Не прошло и месяца после его посвящения в масоны, как поэт обратился с проникнутым иронией напутственным посланием к «начальнику» ложи, новому «грядущему Квироге», который, взявши «в длань» масонский молоток «воззовёт — свобода!» Слова этого шутливого обращения к «мастеру» говорят о том, что Пушкин не утратил трезвого взгляда на вещи после встречи с масонами; что в отличие от «братьев» он смог определиться в политических намерениях их зарубежных хозяев; понял, что у новых «просветителей» в России нет будущего, что «страшно далеки они от народа». Заканчивается послание шуточным панегириком:
Хвалю тебя о, верный брат!!!
О, каменщик, почтенный!
О, Кишинёв, о тёмный град!
Ликуй, им просвещенный! [7]
Горяч был Пушкин. Всё-таки 22 года. Мальчишка, по нынешним временам, когда иных сегодня и в сорок принято считать «молодыми людьми». Горяч, но и проницательно мудр, ибо видел дальше других. Наделённый от природы «мудростью старца», он пытался объяснить безнадёжность, ненужность и безсмысленность пути, по которому гнали будущих декабристов «просветители». В ответ мог услышать не только непонимание, но и оскорбления, среди которых «обезьяна» — ещё не самое страшное. На поверку оказалось, что многие мысли, представления Пушкина об историческом предназначении России «друзьям» поэта были непонятны и неприемлемы.
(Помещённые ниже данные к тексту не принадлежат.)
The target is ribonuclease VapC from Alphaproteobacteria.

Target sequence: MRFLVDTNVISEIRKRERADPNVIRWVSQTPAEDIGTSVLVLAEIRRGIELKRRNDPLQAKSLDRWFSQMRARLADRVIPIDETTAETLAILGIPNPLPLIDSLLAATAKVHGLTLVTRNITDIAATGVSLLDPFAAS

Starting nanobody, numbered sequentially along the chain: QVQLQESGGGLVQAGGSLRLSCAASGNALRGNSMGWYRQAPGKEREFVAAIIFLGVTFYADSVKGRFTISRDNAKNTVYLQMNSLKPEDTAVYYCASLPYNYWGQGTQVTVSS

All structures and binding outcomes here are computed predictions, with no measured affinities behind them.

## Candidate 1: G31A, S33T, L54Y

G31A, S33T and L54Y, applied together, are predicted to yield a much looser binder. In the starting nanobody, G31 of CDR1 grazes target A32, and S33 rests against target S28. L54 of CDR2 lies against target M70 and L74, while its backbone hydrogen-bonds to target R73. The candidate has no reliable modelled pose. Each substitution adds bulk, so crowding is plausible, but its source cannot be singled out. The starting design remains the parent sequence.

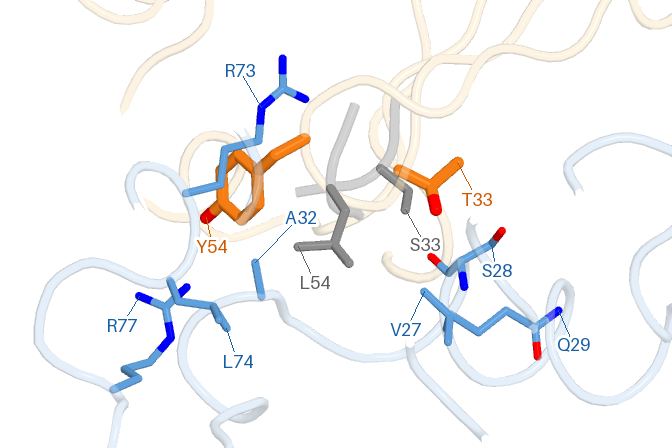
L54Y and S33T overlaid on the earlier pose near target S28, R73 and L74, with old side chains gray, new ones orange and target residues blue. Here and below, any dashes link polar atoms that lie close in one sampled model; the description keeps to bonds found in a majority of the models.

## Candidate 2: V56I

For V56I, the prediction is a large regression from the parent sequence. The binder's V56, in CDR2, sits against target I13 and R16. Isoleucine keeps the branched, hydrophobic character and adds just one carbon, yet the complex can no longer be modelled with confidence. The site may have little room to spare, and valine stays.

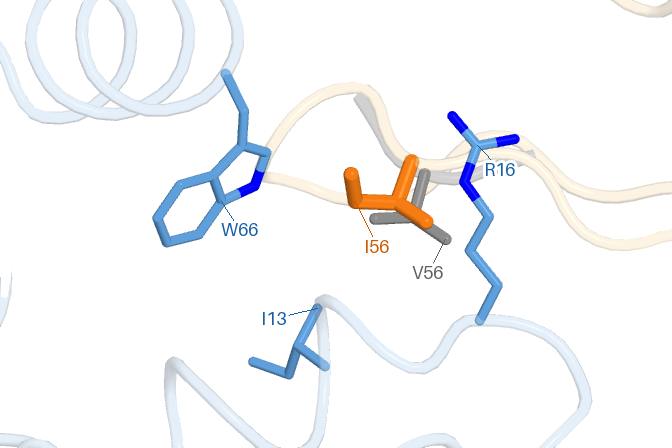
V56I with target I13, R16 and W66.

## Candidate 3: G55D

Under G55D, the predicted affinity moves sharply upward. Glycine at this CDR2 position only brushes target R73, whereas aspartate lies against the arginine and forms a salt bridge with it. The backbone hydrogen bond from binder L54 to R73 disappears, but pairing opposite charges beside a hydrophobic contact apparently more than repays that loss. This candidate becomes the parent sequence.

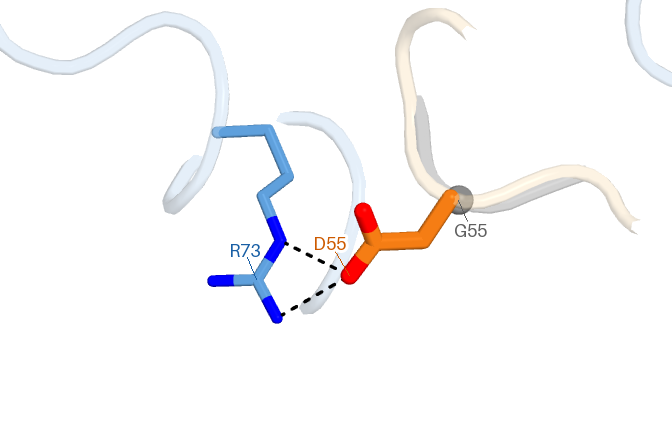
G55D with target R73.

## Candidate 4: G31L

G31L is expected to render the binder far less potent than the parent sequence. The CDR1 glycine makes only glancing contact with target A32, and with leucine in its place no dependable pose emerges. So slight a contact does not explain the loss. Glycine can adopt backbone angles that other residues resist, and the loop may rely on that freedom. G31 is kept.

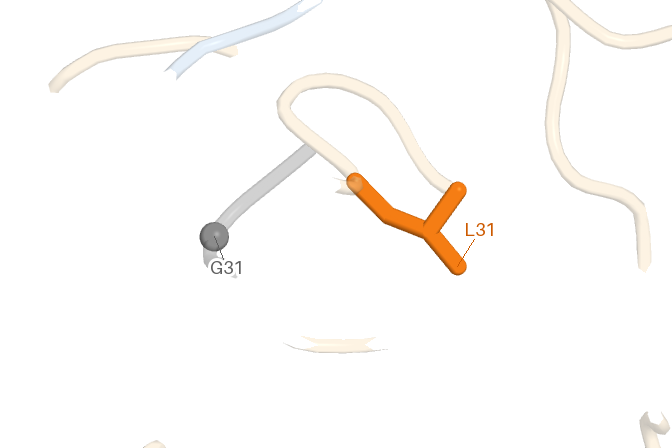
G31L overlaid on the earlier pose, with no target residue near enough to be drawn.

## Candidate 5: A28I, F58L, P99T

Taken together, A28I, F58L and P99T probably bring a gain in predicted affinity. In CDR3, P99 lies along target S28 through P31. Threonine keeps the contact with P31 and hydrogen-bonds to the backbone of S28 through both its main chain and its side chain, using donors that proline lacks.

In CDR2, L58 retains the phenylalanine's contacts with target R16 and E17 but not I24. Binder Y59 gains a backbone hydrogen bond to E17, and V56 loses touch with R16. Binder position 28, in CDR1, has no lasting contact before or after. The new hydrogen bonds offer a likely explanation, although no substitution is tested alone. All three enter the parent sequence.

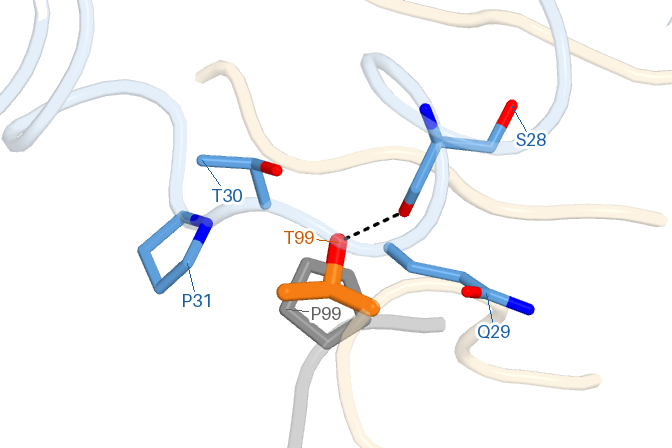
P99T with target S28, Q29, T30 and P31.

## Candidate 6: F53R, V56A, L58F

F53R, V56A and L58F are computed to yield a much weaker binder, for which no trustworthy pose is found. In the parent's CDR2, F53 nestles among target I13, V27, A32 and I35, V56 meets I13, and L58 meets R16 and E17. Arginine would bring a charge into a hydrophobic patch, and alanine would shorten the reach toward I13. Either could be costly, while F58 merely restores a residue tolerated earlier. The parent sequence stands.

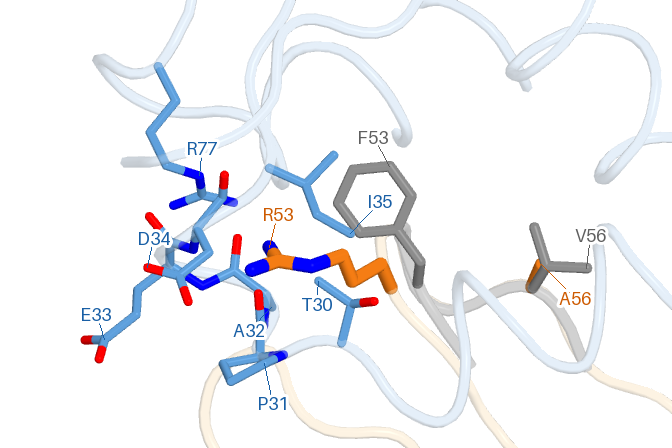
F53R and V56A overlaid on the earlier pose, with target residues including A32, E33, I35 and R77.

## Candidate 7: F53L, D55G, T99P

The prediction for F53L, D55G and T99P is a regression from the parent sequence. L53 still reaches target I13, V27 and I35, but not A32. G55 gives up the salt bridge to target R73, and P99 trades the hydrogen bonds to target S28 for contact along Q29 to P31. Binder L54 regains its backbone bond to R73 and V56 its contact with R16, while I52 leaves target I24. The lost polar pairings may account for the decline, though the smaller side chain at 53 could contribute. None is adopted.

А если даст ответ его язык,
Загадочен и ставит их в тупик,
— говорит Фалес в «Фаусте».
Но именно загадочности толпа и не прощает; особенно, если эта толпа мыслит себя «передовой и вперёд смотрящей».
2. И постепенно сетью тайной Россия…
Известно, что ссора в Кишинёве имела место, где заговорщики до слёз оскорбили Пушкина. Отголоски этой ссоры слышны в послании к Чаадаеву в 1821 году.
Оставя шумный круг безумцев молодых,
В изгнании моём я не жалел об них;
Вздохнув, оставил я другие заблужденья.
Врагов моих предал проклятию забвенья
И, сети разорвав, где бился я в плену…
Из этого страстного послания, пронизанного чувством одиночества, видно, что Чаадаев, пожалуй, был единственным, кто понимал поэта:
В минуту гибели над бездной потаённой
Ты поддержал меня недремлющей рукой;
Ты другу заменив надежду и покой…
Да, ссора была достаточно серьёзной, если спустя четыре года, будучи в ссылке в Михайловском, Пушкин в знаменитом «19 октября» 1825 года снова вспоминает о ней, с горечью сожалея о той атмосфере непонимания, в которой он тогда находился:
Из края в край преследуем грозой,
Запутанный в сетях судьбы суровой,
Я с трепетом на лоно дружбы новой.
Устав приник ласкающей главой…
С мольбой печальной и мятежной,
С доверчивой надеждой первых лет,
Друзьям иным душой предался нежной;
Но горек был небратский их привет.
Было ли тогда непонимание полным? Можно считать, что да. И все-таки один из «братьев-каменщиков» вступился за поэта, хотя впоследствии это ему дорого стоило. Им был автор «Писем русского офицера» полковник Ф.Н.Глинка. О смелом поступке брата-масона (поступок действительно был «смелым», ибо в масонских ложах выступать против «единомыслия» небезопасно), мы узнаём из послания Пушкина Ф.Н.Глинке. Его следует привести полностью.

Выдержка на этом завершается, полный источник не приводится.